Origin and appearance
With every single heartbeat, blood volume is supplied to the arterial system, which cannot flow away again immediately because the peripheral, smaller arteries offer a resistance. This creates a pressure which corresponds to the maximum systolic blood pressure and which is dependent on the elasticity of the arteries, especially the aorta . Due to the counterpressure of the large arteries on the blood, the blood then flows to the periphery and the pressure drops until it falls to the value shortly before the next heartbeat, the so-called diastolic blood pressure.
Manifestations
The shape and amplitude of the blood pressure curve vary depending on the location, size and condition of the vessel. In the arterial area close to the heart, the closure of the aortic valve results in an incision , whereby the arterial systolic pressure, the incision minimum, the incision maximum and the arterial diastolic pressure follow one another over the course of a period of the arterial blood pressure curve. The sequence of minimum and maximum incisions blurs towards the periphery and divides the pressure curve into a dicrotic wave. The reasons for this are hydrodynamic effects that are caused by the nature of the vessel walls, as well as by the reflections of the pulse wave at the vascular forks.

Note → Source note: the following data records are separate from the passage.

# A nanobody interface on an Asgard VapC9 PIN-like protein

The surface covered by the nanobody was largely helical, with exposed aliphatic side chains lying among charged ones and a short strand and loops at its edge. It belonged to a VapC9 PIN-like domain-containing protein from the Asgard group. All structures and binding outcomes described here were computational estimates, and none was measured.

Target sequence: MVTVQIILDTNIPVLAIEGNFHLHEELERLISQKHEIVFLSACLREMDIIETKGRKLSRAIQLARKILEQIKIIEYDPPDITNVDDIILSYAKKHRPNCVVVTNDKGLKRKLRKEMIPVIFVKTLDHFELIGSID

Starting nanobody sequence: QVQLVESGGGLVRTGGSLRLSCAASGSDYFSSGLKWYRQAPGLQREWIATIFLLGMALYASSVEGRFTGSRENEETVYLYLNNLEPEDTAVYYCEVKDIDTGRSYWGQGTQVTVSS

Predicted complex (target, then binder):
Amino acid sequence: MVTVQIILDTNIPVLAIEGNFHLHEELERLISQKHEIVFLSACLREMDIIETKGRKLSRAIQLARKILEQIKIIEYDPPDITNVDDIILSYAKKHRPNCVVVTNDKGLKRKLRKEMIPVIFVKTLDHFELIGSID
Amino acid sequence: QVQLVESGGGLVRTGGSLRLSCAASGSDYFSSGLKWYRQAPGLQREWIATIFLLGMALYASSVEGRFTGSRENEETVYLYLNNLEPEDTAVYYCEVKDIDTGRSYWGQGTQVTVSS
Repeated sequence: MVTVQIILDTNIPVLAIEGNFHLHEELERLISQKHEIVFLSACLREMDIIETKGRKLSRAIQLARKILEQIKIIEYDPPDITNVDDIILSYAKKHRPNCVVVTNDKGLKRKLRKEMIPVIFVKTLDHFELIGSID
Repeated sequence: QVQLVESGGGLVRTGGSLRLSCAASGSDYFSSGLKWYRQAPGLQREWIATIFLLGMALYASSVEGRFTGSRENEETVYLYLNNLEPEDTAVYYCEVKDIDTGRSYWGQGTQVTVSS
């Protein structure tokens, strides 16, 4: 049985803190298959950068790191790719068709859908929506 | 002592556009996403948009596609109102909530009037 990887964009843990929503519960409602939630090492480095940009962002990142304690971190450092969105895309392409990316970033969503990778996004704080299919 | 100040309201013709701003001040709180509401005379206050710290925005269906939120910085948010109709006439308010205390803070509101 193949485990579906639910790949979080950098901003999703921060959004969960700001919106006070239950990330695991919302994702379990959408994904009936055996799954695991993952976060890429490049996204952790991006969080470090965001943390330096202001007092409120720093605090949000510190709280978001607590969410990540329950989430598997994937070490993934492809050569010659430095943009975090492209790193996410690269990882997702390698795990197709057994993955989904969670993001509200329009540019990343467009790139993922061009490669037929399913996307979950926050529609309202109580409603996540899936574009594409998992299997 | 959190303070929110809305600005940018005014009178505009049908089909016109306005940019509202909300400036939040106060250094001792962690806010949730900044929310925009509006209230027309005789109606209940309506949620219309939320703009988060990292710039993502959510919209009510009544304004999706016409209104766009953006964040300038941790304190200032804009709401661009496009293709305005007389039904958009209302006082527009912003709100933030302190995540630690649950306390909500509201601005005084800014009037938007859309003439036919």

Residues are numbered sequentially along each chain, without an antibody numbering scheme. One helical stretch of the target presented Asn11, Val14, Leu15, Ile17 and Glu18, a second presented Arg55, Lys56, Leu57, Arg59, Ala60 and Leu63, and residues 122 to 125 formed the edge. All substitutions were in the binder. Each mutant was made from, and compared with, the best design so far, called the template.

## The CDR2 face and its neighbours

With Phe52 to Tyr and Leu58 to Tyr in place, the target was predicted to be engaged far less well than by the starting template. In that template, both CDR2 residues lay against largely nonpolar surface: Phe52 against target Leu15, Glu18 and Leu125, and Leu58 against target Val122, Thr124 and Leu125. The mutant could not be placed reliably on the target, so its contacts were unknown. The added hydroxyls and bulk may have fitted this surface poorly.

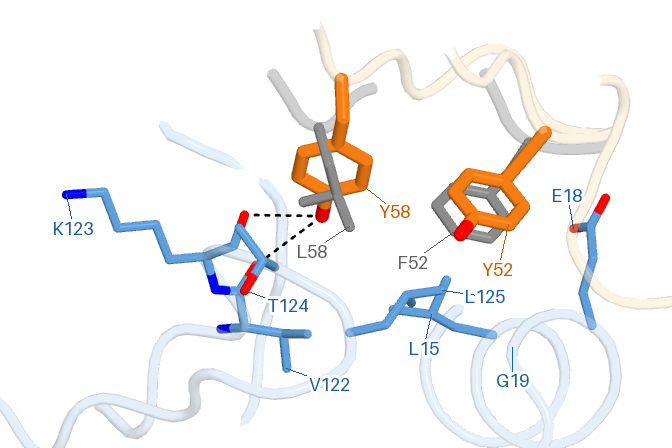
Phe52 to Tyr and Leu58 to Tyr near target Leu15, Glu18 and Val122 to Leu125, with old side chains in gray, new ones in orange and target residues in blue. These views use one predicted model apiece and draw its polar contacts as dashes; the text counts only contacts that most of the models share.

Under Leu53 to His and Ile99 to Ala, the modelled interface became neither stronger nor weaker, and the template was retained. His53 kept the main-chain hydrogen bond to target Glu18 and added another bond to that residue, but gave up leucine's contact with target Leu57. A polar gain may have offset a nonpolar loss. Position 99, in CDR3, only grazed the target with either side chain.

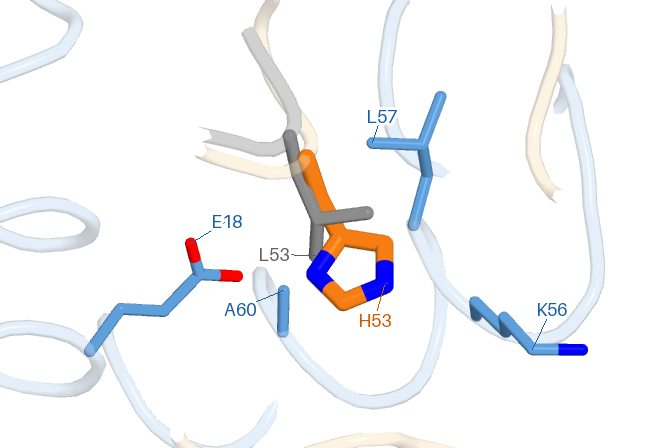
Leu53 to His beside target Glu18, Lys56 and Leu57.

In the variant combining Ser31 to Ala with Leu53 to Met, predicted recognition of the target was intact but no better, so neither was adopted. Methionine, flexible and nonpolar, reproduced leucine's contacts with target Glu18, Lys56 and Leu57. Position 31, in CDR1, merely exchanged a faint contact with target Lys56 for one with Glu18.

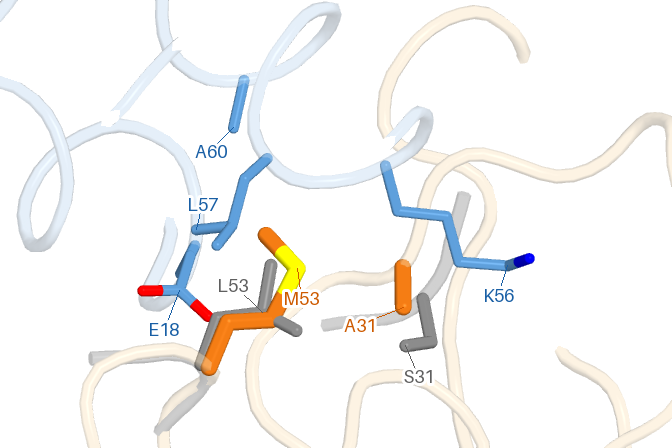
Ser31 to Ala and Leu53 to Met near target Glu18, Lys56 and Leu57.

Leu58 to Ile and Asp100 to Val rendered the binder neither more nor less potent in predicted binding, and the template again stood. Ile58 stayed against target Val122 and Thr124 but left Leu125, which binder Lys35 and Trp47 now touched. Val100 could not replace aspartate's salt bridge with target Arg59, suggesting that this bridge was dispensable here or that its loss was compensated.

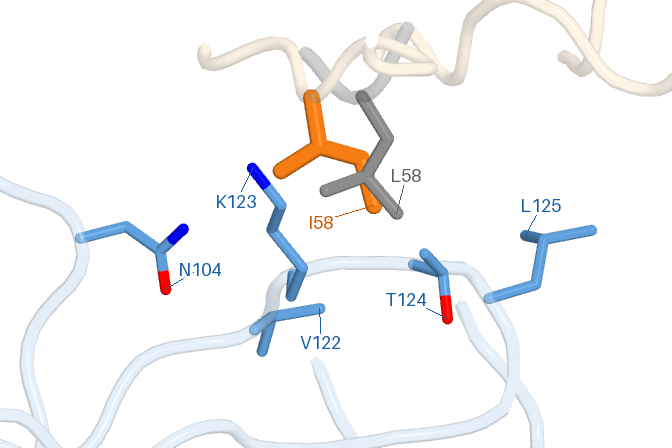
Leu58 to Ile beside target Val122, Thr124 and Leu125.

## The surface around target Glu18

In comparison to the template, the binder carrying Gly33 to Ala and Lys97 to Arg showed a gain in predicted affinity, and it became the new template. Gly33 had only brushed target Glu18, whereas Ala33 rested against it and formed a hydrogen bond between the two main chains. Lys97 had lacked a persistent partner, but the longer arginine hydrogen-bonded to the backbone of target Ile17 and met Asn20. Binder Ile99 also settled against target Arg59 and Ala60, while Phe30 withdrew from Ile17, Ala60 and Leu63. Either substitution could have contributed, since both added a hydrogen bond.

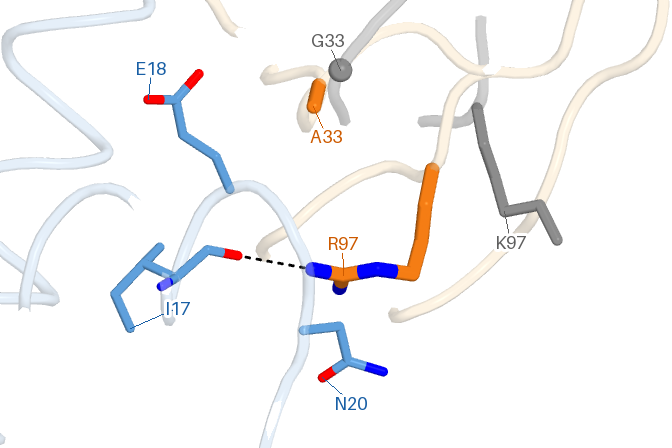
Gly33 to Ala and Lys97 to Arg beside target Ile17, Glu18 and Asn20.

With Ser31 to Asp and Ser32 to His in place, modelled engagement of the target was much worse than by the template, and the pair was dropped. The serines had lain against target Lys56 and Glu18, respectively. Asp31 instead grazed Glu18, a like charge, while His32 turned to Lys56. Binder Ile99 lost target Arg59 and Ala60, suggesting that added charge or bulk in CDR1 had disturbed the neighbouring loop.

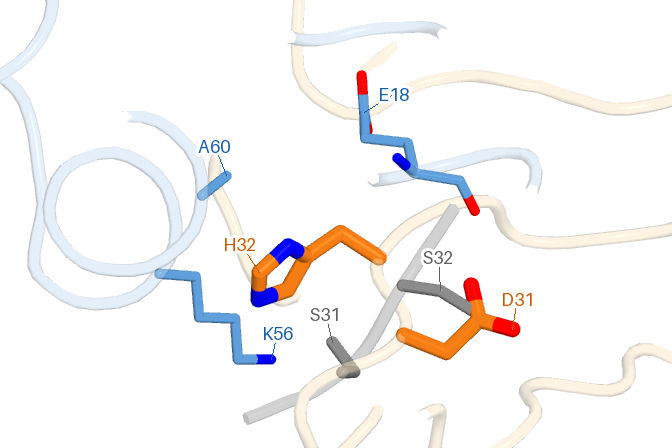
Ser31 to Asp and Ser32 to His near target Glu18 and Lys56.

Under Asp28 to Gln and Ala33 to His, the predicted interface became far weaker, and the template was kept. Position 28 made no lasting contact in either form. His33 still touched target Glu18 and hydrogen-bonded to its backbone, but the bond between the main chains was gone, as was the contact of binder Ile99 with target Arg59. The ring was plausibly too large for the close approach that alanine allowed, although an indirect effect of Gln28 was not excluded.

In the peripheral arteries below (when standing: the leg), the hydrostatic pressure has an additive effect on the vascular pressure.
literature
- St. Silbernagl and A. Despopoulos: Pocket Atlas of Physiology . 6th edition, Georg Thieme Verlag, Stuttgart 2007, p. 207.
- Klinke, Pape, Kurtz, Silbernagl: Physiology . 6th edition, Georg Thieme Verlag, Stuttgart 2010, pp. 183–191.